§ **Instructions to follow**
Look through the records below and collect all lines that hold the string "touches".

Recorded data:
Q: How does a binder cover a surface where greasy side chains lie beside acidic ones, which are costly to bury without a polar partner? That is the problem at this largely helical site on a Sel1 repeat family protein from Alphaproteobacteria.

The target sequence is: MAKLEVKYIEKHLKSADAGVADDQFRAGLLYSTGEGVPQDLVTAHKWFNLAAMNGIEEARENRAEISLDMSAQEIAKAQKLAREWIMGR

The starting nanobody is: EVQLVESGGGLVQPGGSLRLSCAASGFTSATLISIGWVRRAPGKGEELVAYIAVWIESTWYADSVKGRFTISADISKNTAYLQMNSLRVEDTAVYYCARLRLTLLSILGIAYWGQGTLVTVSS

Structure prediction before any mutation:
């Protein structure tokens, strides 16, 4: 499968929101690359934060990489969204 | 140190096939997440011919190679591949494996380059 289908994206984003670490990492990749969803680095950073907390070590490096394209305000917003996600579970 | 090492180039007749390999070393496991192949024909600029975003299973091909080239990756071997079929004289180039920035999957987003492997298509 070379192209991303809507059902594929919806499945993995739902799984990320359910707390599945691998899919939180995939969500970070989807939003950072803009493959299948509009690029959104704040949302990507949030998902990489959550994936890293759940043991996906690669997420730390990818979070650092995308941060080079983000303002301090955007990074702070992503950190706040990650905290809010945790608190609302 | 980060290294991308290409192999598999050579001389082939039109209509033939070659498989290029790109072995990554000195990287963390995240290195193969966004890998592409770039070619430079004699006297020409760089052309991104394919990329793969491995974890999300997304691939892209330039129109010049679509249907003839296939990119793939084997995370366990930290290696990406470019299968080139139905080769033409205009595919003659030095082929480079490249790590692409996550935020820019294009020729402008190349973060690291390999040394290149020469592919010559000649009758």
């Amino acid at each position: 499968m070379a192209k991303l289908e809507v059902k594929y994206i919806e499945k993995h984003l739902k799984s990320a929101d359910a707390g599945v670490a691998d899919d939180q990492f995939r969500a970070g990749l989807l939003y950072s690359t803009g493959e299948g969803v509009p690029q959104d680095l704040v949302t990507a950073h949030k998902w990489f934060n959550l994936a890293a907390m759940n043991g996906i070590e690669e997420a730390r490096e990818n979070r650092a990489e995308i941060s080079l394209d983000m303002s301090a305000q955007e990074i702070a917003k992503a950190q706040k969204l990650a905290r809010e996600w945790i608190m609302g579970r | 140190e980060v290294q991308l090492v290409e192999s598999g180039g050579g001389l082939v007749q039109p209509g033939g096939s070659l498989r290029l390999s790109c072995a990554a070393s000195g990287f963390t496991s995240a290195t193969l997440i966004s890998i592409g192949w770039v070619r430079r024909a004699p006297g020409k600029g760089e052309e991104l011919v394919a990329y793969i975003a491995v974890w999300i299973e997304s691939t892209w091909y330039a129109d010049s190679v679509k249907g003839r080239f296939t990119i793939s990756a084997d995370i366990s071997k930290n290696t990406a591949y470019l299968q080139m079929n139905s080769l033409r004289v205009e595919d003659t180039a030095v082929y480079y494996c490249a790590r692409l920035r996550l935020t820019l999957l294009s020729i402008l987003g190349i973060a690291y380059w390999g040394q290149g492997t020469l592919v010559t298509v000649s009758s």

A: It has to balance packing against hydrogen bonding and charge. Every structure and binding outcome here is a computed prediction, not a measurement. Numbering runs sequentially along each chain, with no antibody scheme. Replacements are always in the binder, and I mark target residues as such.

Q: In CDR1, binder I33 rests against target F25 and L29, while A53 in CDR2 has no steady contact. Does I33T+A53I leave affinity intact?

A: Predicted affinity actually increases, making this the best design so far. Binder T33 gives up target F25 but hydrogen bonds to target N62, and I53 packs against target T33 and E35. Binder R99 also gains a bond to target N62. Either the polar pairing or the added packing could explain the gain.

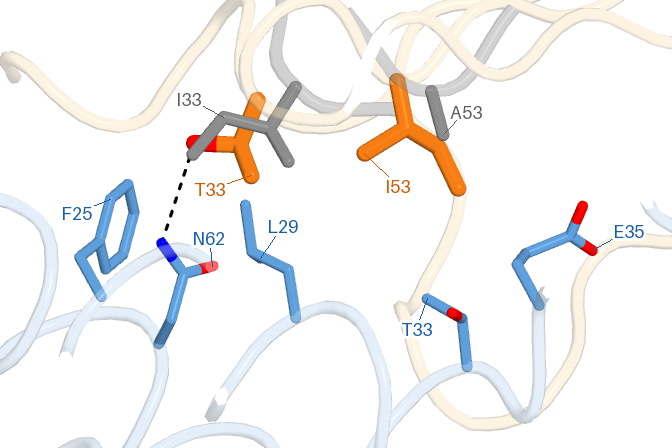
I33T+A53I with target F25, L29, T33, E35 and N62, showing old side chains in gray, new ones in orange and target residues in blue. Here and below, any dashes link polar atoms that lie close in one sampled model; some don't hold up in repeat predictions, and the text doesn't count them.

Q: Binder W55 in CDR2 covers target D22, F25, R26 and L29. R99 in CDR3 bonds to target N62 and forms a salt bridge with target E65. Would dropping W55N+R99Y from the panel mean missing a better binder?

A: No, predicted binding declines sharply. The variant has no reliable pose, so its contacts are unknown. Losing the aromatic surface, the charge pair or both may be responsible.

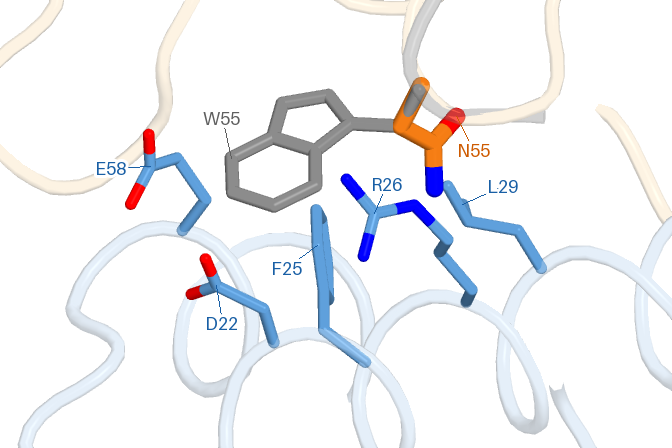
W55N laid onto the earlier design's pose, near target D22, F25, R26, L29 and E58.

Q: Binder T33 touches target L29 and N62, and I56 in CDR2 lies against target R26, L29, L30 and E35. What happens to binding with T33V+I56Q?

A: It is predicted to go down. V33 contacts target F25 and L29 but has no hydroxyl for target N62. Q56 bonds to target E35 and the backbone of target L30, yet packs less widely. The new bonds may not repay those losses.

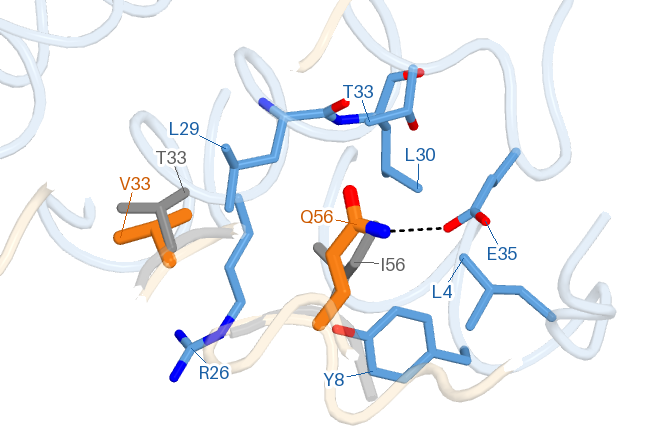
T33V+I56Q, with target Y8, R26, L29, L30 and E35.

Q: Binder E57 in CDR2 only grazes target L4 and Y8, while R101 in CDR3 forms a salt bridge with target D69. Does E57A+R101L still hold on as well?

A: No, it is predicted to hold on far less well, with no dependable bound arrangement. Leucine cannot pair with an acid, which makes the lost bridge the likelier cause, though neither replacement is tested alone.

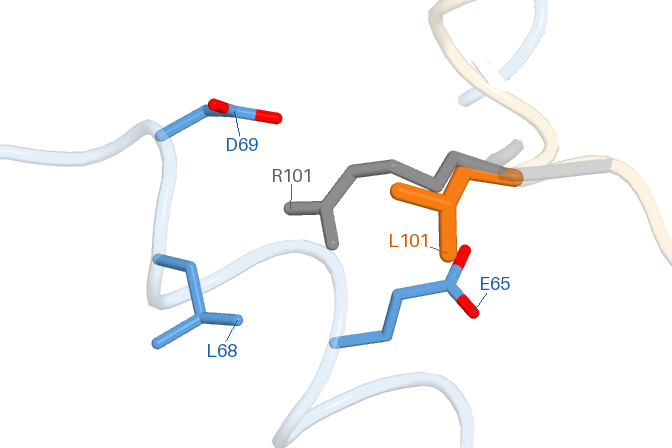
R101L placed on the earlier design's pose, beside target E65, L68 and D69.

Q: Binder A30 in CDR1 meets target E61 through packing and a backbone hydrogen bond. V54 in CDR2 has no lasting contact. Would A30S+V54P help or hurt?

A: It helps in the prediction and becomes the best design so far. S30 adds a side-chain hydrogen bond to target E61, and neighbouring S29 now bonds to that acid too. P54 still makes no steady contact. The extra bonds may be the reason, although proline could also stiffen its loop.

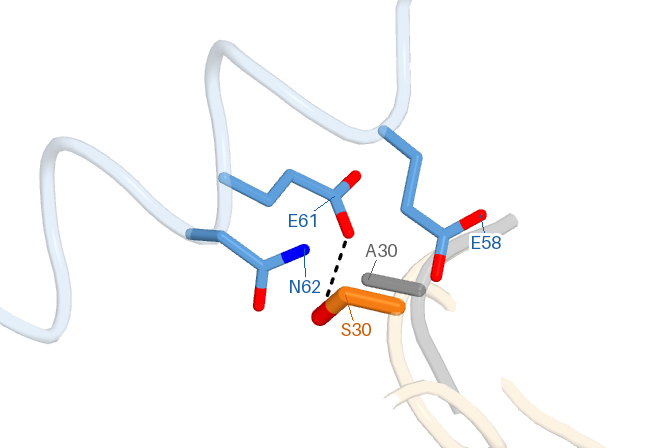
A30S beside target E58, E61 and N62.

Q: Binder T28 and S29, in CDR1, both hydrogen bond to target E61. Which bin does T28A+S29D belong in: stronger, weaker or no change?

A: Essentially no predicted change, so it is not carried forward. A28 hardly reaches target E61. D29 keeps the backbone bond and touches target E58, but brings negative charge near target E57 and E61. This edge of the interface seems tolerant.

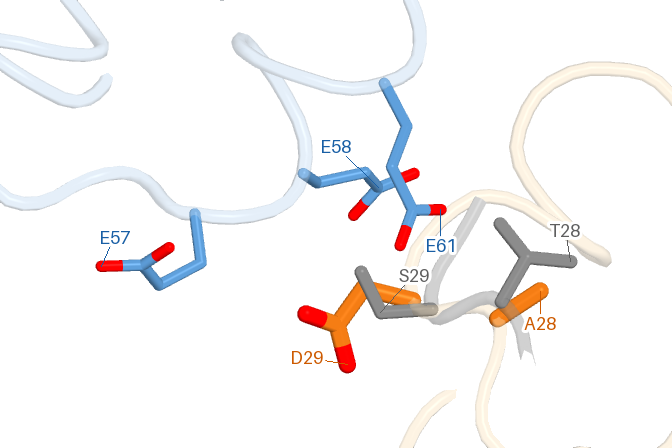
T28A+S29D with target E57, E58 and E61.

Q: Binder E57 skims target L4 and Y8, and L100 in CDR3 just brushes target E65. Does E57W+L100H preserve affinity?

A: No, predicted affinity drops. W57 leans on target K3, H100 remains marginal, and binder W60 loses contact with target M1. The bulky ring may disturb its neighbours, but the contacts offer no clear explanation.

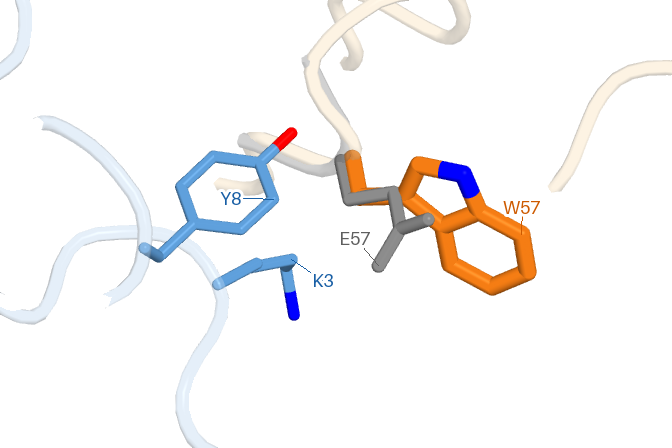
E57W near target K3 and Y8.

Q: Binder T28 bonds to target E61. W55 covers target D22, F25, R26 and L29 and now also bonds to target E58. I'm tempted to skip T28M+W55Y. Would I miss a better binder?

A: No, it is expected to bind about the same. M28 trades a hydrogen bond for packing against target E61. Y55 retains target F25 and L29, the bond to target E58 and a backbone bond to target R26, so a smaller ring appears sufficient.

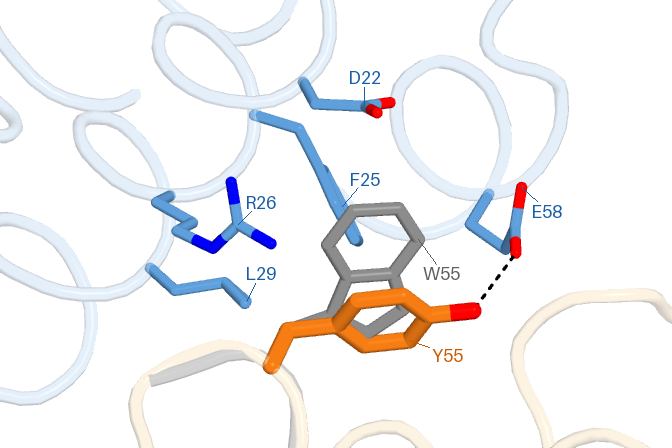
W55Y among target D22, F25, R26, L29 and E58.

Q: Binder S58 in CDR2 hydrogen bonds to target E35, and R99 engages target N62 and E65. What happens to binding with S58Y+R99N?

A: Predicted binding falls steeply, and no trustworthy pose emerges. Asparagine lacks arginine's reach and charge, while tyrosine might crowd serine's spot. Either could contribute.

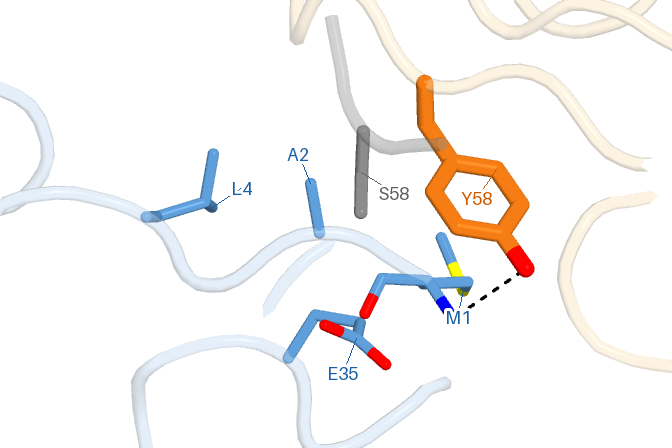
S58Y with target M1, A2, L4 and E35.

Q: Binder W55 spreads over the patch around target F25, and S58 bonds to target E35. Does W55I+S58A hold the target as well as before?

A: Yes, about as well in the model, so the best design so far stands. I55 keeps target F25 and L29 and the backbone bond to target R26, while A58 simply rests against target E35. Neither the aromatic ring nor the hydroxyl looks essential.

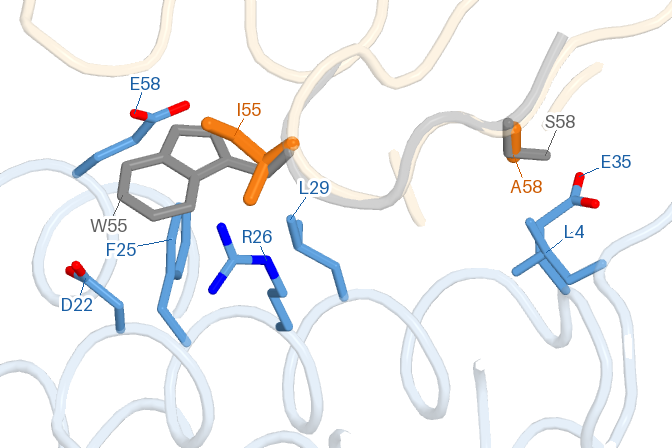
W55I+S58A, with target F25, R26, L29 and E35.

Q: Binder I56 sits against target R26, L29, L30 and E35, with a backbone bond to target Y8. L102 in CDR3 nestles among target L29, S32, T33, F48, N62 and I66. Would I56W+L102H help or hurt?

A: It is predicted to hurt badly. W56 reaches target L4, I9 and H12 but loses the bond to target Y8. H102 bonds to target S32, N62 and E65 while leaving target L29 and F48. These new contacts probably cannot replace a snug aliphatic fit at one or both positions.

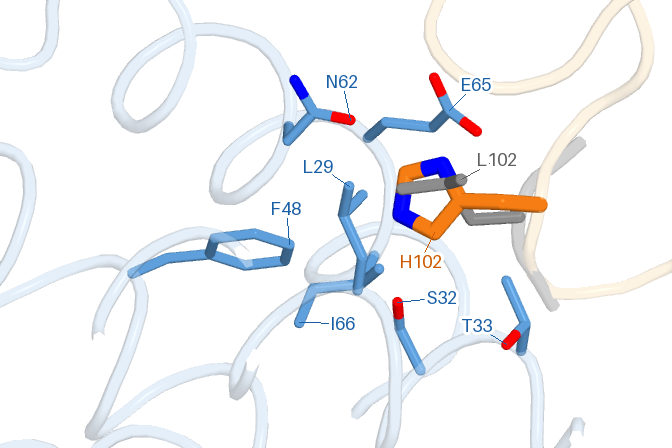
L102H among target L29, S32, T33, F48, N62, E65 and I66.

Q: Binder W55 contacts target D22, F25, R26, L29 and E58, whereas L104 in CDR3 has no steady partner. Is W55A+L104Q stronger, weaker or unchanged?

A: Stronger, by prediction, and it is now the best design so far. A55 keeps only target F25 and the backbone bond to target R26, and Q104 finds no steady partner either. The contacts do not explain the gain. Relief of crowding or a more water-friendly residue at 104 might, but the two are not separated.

§ **Result of the exercise**
Q: Binder T33 touches target L29 and N62, and I56 in CDR2 lies against target R26, L29, L30 and E35. What happens to binding with T33V+I56Q?
A: Essentially no predicted change, so it is not carried forward. A28 hardly reaches target E61. D29 keeps the backbone bond and touches target E58, but brings negative charge near target E57 and E61. This edge of the interface seems tolerant.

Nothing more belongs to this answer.